The following are some applications of this archtypal dash:

  • Indicating an abrupt break in thought or sentence structure
    • e.g., see the Twain quote above
  • Indicate an interruption in dialogue.
    • e.g., “What must I do to impress—,” William began before his wife cut him off. “Impress who?” his wife demanded. Or “Can she—will she—do what I ask?” inquired Frank. [But not to be used to signify stuttering or otherwise faltering in speech. In those cases, the ellipsis should be used (such as “The c…c…car uh, oh, st…st…stopped.”)
  • Separating a subject or series of nouns from a pronoun that introduces the main clause.
    • e.g., Partying, gambling, drinking—he tried each and found them unsatisfying.
    • e.g., Workaholic—that was a term he grew to dislike.
  • In place of commas or parenthesis (enhancing readability, adding emphasis)
    • e.g., When he finally arrived—six months after he said he would—everyone was eager to hear his story.
    • e.g., Please remind my secretary—Ann Smith—to set up the meeting.
    • e.g., Bill took his computer—a small, black, laptop—to the meeting.
    • e.g., It took two weeks to travel by train from New York to Georgia—this is 1800 we are talking about—and he hadn’t been looking forward to such a long journey.
    • The em dash can improve readability when it replaces a comma that would normally be used to offset an appositive if the appositive has several commas. For example: There were six people—Frank, Emily, Sharon, William, Rick, and Sam—waiting in the board room. Or: The one H and five W words—who, what, when, where, why, and how—need to be addressed on every project.
  • For replacing a colon or semicolon  (perhaps to add dramatic emphasis)
    • Hugh worked hard every day—his wife played hard every day.
    • Remember to do three things—rest, rest, and rest.
  • Mark an author’s name after a quotation
    • “Hard work beats talent when talent hardly works.”  – Anonymous.
  • In French (sometimes British), occasional use in place of quotation marks to set off dialogue
    • — Why do you think he said that?
    • — Because he could.

While the em dash is a very versatile punctuation mark, its overuse in a paragraph can disrupt the flow to the point of being annoying to the reader. The Chicago Manual of Style also notes that a sentence should never have more than two em dashes.

When it comes to spaces before or after a dash, there are two different conventions. The Chicago Manual of Style states one should not use a space, as in all the examples above.
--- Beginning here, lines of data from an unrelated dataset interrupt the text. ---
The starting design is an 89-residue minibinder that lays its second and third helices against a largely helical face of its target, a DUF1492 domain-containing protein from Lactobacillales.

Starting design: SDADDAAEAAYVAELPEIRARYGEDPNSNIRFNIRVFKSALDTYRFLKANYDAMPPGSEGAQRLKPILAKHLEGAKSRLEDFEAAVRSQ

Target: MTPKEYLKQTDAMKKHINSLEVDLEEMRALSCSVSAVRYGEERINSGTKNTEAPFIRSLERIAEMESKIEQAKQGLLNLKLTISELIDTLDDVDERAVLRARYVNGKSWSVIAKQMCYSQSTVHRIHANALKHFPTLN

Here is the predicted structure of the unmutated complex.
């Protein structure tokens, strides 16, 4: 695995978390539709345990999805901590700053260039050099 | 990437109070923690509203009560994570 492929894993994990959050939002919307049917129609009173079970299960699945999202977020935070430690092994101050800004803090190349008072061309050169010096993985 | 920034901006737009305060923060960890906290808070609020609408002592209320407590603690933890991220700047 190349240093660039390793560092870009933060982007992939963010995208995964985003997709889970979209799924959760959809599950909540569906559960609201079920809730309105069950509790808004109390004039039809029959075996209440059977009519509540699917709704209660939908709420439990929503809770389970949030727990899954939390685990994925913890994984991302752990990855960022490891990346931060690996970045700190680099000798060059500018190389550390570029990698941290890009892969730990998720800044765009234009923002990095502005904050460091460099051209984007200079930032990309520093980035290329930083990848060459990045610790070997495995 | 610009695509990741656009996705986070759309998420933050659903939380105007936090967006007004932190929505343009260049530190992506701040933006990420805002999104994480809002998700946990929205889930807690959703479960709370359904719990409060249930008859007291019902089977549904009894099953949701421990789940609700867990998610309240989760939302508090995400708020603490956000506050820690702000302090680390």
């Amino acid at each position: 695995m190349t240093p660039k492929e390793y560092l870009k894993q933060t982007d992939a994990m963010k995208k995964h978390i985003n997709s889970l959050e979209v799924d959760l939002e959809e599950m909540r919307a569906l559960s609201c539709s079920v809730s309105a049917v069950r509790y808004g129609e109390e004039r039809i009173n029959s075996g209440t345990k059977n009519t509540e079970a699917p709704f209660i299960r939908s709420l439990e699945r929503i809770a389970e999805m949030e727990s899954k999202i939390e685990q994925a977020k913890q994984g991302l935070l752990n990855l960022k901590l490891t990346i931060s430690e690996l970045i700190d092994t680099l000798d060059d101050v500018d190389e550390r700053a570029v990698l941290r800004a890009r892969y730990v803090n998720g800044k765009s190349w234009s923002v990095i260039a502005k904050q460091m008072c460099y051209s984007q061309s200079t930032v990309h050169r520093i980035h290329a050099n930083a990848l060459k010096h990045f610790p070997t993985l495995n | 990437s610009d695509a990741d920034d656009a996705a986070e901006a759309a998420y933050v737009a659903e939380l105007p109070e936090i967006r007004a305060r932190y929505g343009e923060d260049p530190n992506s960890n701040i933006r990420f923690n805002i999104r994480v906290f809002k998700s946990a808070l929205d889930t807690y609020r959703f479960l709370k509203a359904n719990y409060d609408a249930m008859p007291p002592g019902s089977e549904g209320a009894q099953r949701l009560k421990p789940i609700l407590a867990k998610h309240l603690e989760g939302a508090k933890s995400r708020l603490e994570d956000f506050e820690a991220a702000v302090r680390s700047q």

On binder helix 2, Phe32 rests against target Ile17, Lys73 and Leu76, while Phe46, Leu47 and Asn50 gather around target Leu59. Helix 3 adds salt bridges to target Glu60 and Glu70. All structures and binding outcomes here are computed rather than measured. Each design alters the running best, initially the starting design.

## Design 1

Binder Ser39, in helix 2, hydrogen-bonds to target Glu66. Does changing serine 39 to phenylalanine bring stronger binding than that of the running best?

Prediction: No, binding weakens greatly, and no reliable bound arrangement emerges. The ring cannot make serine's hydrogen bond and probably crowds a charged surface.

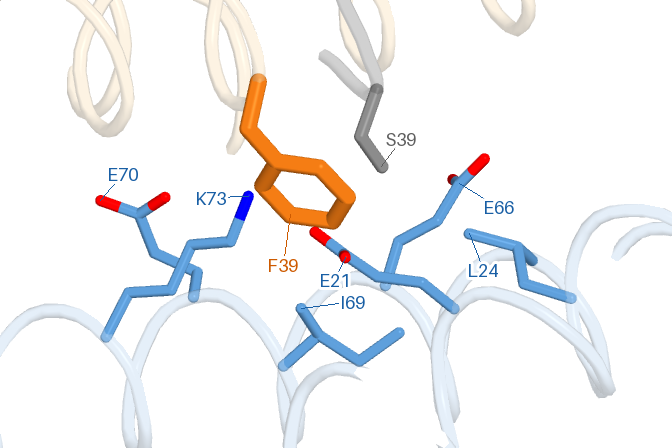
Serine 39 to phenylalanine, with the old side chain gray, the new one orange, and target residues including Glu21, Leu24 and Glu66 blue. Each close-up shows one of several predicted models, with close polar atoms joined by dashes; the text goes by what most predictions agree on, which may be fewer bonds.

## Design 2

But some styles, notably AP, put spaces at both ends of the dash.

As far as other punctuation, a question mark or exclamation mark may precede an em dah, but, according to The Chicago Manual of Style, never a colon, semicolon, or comma and only rarely a period.

In American English, one may use two consecutive hyphens to represent an em dash; in British English, the convention is to use a single hyphen separated by spaces.

2-em dash

Twice the size of an em dash, the 2-em dash (——) represents a missing word or part of a word, such as blanking out a name or something illegible or an expletive. The Chicago Manual of Style recommends using a space on both sides of the 2-em dash when it replaces a whole word, no space when part of a word. An example of both a missing word and part of a word would be: Oh, — it. Why does Z— do this to me all the time?

It may be hard to find a 2-em dash in your word processing program, but you can simply string two em dashes together.

3-em dash

The 3-em dash (———) is handy for citations; it is used to indicate previously named, and immediately preceding, authors without repeating the names.

An example would be; 

Straws, Richard.  2017. Hugh Holiday. Gouldsboro, PA: Hudson MacArthur Publishers.

———.  2017. Running with the Curimbatá. Gouldsboro, PA: Hudson MacArthur Publishers.

———.  2019. Future Jaú. Gouldsboro, PA: Hudson MacArthur Publishers.